(Exercise material)
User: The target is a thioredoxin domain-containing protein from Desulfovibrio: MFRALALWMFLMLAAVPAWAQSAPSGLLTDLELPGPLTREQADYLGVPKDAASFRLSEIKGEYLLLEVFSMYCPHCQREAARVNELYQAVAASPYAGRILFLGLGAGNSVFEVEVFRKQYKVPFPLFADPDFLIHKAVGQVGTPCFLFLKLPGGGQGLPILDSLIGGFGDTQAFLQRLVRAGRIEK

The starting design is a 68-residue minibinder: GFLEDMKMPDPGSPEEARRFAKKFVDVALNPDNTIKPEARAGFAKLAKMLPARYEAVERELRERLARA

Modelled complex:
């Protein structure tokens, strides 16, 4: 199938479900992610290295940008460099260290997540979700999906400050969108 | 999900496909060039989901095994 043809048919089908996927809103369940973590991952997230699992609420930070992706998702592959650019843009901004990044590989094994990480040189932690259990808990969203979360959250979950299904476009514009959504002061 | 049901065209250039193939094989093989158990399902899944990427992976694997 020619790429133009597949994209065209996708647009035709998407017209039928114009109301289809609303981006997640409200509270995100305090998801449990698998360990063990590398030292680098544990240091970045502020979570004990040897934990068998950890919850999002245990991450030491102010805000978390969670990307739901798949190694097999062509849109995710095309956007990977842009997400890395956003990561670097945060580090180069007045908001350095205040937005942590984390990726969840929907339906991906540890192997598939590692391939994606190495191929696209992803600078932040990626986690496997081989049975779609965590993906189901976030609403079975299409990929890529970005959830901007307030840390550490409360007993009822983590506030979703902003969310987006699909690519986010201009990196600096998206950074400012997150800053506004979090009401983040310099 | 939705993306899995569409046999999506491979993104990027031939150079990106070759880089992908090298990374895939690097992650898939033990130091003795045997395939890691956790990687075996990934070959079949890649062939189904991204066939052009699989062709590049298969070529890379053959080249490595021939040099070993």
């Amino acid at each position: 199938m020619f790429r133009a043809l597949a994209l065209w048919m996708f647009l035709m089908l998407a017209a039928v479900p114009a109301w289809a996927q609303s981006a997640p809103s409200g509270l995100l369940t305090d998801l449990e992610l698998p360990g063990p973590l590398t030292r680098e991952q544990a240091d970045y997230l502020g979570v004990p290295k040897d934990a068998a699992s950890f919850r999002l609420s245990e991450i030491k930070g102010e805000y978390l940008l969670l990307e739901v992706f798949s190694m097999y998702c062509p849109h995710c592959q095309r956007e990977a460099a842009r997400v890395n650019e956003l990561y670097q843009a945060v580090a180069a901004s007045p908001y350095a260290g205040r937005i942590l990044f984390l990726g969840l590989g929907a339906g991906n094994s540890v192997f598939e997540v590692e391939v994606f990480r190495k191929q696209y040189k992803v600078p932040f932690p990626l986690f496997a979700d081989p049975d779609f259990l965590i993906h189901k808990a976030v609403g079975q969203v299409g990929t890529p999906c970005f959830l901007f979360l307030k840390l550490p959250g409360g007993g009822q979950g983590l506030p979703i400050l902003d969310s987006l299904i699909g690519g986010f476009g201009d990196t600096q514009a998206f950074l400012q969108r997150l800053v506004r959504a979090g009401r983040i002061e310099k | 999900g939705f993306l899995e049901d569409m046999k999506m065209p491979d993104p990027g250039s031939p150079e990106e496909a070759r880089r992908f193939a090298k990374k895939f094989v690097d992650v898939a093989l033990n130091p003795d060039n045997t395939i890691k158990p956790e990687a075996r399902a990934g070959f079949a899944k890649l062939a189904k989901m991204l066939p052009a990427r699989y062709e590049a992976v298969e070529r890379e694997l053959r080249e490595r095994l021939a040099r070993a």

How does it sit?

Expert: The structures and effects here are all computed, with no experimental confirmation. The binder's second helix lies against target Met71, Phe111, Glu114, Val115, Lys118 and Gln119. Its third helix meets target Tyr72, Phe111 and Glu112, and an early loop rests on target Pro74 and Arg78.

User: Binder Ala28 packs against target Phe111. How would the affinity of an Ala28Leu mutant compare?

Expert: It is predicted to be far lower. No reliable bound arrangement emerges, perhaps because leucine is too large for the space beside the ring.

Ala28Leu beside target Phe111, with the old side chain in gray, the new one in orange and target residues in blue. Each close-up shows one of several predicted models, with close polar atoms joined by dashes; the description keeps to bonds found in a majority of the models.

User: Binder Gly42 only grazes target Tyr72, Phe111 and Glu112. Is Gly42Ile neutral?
(End Exercise material)
The answer must be the same records, repeated exactly and in full.

__Exercise answer__:
User: The target is a thioredoxin domain-containing protein from Desulfovibrio: MFRALALWMFLMLAAVPAWAQSAPSGLLTDLELPGPLTREQADYLGVPKDAASFRLSEIKGEYLLLEVFSMYCPHCQREAARVNELYQAVAASPYAGRILFLGLGAGNSVFEVEVFRKQYKVPFPLFADPDFLIHKAVGQVGTPCFLFLKLPGGGQGLPILDSLIGGFGDTQAFLQRLVRAGRIEK

The starting design is a 68-residue minibinder: GFLEDMKMPDPGSPEEARRFAKKFVDVALNPDNTIKPEARAGFAKLAKMLPARYEAVERELRERLARA

Modelled complex:
């Protein structure tokens, strides 16, 4: 199938479900992610290295940008460099260290997540979700999906400050969108 | 999900496909060039989901095994 043809048919089908996927809103369940973590991952997230699992609420930070992706998702592959650019843009901004990044590989094994990480040189932690259990808990969203979360959250979950299904476009514009959504002061 | 049901065209250039193939094989093989158990399902899944990427992976694997 020619790429133009597949994209065209996708647009035709998407017209039928114009109301289809609303981006997640409200509270995100305090998801449990698998360990063990590398030292680098544990240091970045502020979570004990040897934990068998950890919850999002245990991450030491102010805000978390969670990307739901798949190694097999062509849109995710095309956007990977842009997400890395956003990561670097945060580090180069007045908001350095205040937005942590984390990726969840929907339906991906540890192997598939590692391939994606190495191929696209992803600078932040990626986690496997081989049975779609965590993906189901976030609403079975299409990929890529970005959830901007307030840390550490409360007993009822983590506030979703902003969310987006699909690519986010201009990196600096998206950074400012997150800053506004979090009401983040310099 | 939705993306899995569409046999999506491979993104990027031939150079990106070759880089992908090298990374895939690097992650898939033990130091003795045997395939890691956790990687075996990934070959079949890649062939189904991204066939052009699989062709590049298969070529890379053959080249490595021939040099070993």
């Amino acid at each position: 199938m020619f790429r133009a043809l597949a994209l065209w048919m996708f647009l035709m089908l998407a017209a039928v479900p114009a109301w289809a996927q609303s981006a997640p809103s409200g509270l995100l369940t305090d998801l449990e992610l698998p360990g063990p973590l590398t030292r680098e991952q544990a240091d970045y997230l502020g979570v004990p290295k040897d934990a068998a699992s950890f919850r999002l609420s245990e991450i030491k930070g102010e805000y978390l940008l969670l990307e739901v992706f798949s190694m097999y998702c062509p849109h995710c592959q095309r956007e990977a460099a842009r997400v890395n650019e956003l990561y670097q843009a945060v580090a180069a901004s007045p908001y350095a260290g205040r937005i942590l990044f984390l990726g969840l590989g929907a339906g991906n094994s540890v192997f598939e997540v590692e391939v994606f990480r190495k191929q696209y040189k992803v600078p932040f932690p990626l986690f496997a979700d081989p049975d779609f259990l965590i993906h189901k808990a976030v609403g079975q969203v299409g990929t890529p999906c970005f959830l901007f979360l307030k840390l550490p959250g409360g007993g009822q979950g983590l506030p979703i400050l902003d969310s987006l299904i699909g690519g986010f476009g201009d990196t600096q514009a998206f950074l400012q969108r997150l800053v506004r959504a979090g009401r983040i002061e310099k | 999900g939705f993306l899995e049901d569409m046999k999506m065209p491979d993104p990027g250039s031939p150079e990106e496909a070759r880089r992908f193939a090298k990374k895939f094989v690097d992650v898939a093989l033990n130091p003795d060039n045997t395939i890691k158990p956790e990687a075996r399902a990934g070959f079949a899944k890649l062939a189904k989901m991204l066939p052009a990427r699989y062709e590049a992976v298969e070529r890379e694997l053959r080249e490595r095994l021939a040099r070993a």

How does it sit?

Expert: The structures and effects here are all computed, with no experimental confirmation. The binder's second helix lies against target Met71, Phe111, Glu114, Val115, Lys118 and Gln119. Its third helix meets target Tyr72, Phe111 and Glu112, and an early loop rests on target Pro74 and Arg78.

User: Binder Ala28 packs against target Phe111. How would the affinity of an Ala28Leu mutant compare?

Expert: It is predicted to be far lower. No reliable bound arrangement emerges, perhaps because leucine is too large for the space beside the ring.

Ala28Leu beside target Phe111, with the old side chain in gray, the new one in orange and target residues in blue. Each close-up shows one of several predicted models, with close polar atoms joined by dashes; the description keeps to bonds found in a majority of the models.

User: Binder Gly42 only grazes target Tyr72, Phe111 and Glu112. Is Gly42Ile neutral?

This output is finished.